(Entries supplied)
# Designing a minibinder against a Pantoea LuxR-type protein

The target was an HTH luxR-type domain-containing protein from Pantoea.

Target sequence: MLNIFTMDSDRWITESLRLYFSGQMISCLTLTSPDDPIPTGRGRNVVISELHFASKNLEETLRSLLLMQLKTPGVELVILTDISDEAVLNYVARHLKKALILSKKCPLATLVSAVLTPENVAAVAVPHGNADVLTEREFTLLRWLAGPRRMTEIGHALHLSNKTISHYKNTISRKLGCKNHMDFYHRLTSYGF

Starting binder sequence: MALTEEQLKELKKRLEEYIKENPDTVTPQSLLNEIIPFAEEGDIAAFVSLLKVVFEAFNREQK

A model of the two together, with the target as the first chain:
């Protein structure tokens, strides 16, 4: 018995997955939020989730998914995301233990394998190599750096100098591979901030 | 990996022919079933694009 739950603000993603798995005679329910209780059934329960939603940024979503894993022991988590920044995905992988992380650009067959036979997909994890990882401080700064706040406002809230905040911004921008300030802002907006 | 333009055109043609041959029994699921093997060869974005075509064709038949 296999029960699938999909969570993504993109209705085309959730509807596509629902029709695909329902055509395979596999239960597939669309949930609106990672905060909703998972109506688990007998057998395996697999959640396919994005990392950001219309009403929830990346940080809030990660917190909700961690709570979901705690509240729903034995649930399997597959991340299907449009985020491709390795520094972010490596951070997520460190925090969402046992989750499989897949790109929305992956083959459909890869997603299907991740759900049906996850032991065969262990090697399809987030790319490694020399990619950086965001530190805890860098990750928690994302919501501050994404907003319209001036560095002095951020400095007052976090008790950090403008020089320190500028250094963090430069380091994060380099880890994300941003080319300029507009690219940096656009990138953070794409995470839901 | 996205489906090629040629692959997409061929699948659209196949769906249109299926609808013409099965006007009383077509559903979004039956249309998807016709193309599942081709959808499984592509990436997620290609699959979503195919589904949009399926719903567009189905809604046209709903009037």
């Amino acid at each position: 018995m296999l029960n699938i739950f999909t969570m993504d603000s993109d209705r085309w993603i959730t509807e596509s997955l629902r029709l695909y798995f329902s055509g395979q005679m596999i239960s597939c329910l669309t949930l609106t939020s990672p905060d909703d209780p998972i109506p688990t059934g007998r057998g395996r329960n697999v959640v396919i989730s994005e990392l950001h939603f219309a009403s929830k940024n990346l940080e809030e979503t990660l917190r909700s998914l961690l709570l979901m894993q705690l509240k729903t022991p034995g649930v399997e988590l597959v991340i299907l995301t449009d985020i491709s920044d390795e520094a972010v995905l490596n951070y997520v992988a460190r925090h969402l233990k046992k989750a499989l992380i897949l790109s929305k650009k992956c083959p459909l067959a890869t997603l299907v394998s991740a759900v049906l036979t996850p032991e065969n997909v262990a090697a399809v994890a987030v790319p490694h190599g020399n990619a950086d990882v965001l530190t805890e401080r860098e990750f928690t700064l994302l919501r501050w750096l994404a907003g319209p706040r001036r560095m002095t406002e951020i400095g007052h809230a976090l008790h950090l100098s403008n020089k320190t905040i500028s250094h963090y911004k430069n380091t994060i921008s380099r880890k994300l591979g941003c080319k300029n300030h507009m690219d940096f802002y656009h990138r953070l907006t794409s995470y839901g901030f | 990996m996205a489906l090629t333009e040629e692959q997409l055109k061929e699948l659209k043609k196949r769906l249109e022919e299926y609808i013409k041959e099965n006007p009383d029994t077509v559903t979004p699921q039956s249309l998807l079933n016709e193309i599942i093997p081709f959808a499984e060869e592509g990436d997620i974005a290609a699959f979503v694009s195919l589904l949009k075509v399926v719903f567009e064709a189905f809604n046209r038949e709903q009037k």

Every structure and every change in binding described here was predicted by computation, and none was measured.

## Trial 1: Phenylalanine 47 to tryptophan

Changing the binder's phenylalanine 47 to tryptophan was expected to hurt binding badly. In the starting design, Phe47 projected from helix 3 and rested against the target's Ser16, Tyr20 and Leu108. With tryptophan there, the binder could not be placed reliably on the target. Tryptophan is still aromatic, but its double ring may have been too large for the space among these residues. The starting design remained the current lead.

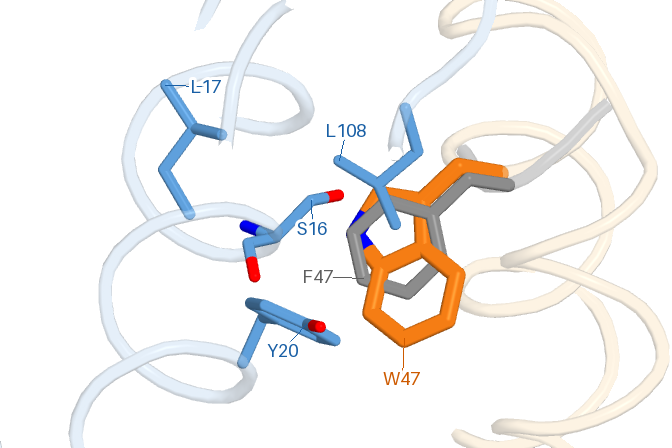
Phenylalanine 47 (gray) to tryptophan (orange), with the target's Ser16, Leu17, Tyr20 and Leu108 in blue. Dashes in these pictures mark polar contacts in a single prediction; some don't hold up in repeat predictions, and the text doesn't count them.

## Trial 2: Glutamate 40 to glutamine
(End Entries supplied)
→ **Task instructions**:
Output each record precisely as it appears, and drop every picture.

→ **Answer box**:
# Designing a minibinder against a Pantoea LuxR-type protein

The target was an HTH luxR-type domain-containing protein from Pantoea.

Target sequence: MLNIFTMDSDRWITESLRLYFSGQMISCLTLTSPDDPIPTGRGRNVVISELHFASKNLEETLRSLLLMQLKTPGVELVILTDISDEAVLNYVARHLKKALILSKKCPLATLVSAVLTPENVAAVAVPHGNADVLTEREFTLLRWLAGPRRMTEIGHALHLSNKTISHYKNTISRKLGCKNHMDFYHRLTSYGF

Starting binder sequence: MALTEEQLKELKKRLEEYIKENPDTVTPQSLLNEIIPFAEEGDIAAFVSLLKVVFEAFNREQK

A model of the two together, with the target as the first chain:
């Protein structure tokens, strides 16, 4: 018995997955939020989730998914995301233990394998190599750096100098591979901030 | 990996022919079933694009 739950603000993603798995005679329910209780059934329960939603940024979503894993022991988590920044995905992988992380650009067959036979997909994890990882401080700064706040406002809230905040911004921008300030802002907006 | 333009055109043609041959029994699921093997060869974005075509064709038949 296999029960699938999909969570993504993109209705085309959730509807596509629902029709695909329902055509395979596999239960597939669309949930609106990672905060909703998972109506688990007998057998395996697999959640396919994005990392950001219309009403929830990346940080809030990660917190909700961690709570979901705690509240729903034995649930399997597959991340299907449009985020491709390795520094972010490596951070997520460190925090969402046992989750499989897949790109929305992956083959459909890869997603299907991740759900049906996850032991065969262990090697399809987030790319490694020399990619950086965001530190805890860098990750928690994302919501501050994404907003319209001036560095002095951020400095007052976090008790950090403008020089320190500028250094963090430069380091994060380099880890994300941003080319300029507009690219940096656009990138953070794409995470839901 | 996205489906090629040629692959997409061929699948659209196949769906249109299926609808013409099965006007009383077509559903979004039956249309998807016709193309599942081709959808499984592509990436997620290609699959979503195919589904949009399926719903567009189905809604046209709903009037």
């Amino acid at each position: 018995m296999l029960n699938i739950f999909t969570m993504d603000s993109d209705r085309w993603i959730t509807e596509s997955l629902r029709l695909y798995f329902s055509g395979q005679m596999i239960s597939c329910l669309t949930l609106t939020s990672p905060d909703d209780p998972i109506p688990t059934g007998r057998g395996r329960n697999v959640v396919i989730s994005e990392l950001h939603f219309a009403s929830k940024n990346l940080e809030e979503t990660l917190r909700s998914l961690l709570l979901m894993q705690l509240k729903t022991p034995g649930v399997e988590l597959v991340i299907l995301t449009d985020i491709s920044d390795e520094a972010v995905l490596n951070y997520v992988a460190r925090h969402l233990k046992k989750a499989l992380i897949l790109s929305k650009k992956c083959p459909l067959a890869t997603l299907v394998s991740a759900v049906l036979t996850p032991e065969n997909v262990a090697a399809v994890a987030v790319p490694h190599g020399n990619a950086d990882v965001l530190t805890e401080r860098e990750f928690t700064l994302l919501r501050w750096l994404a907003g319209p706040r001036r560095m002095t406002e951020i400095g007052h809230a976090l008790h950090l100098s403008n020089k320190t905040i500028s250094h963090y911004k430069n380091t994060i921008s380099r880890k994300l591979g941003c080319k300029n300030h507009m690219d940096f802002y656009h990138r953070l907006t794409s995470y839901g901030f | 990996m996205a489906l090629t333009e040629e692959q997409l055109k061929e699948l659209k043609k196949r769906l249109e022919e299926y609808i013409k041959e099965n006007p009383d029994t077509v559903t979004p699921q039956s249309l998807l079933n016709e193309i599942i093997p081709f959808a499984e060869e592509g990436d997620i974005a290609a699959f979503v694009s195919l589904l949009k075509v399926v719903f567009e064709a189905f809604n046209r038949e709903q009037k």

Every structure and every change in binding described here was predicted by computation, and none was measured.

## Trial 1: Phenylalanine 47 to tryptophan

Changing the binder's phenylalanine 47 to tryptophan was expected to hurt binding badly. In the starting design, Phe47 projected from helix 3 and rested against the target's Ser16, Tyr20 and Leu108. With tryptophan there, the binder could not be placed reliably on the target. Tryptophan is still aromatic, but its double ring may have been too large for the space among these residues. The starting design remained the current lead.

Phenylalanine 47 (gray) to tryptophan (orange), with the target's Ser16, Leu17, Tyr20 and Leu108 in blue. Dashes in these pictures mark polar contacts in a single prediction; some don't hold up in repeat predictions, and the text doesn't count them.

## Trial 2: Glutamate 40 to glutamine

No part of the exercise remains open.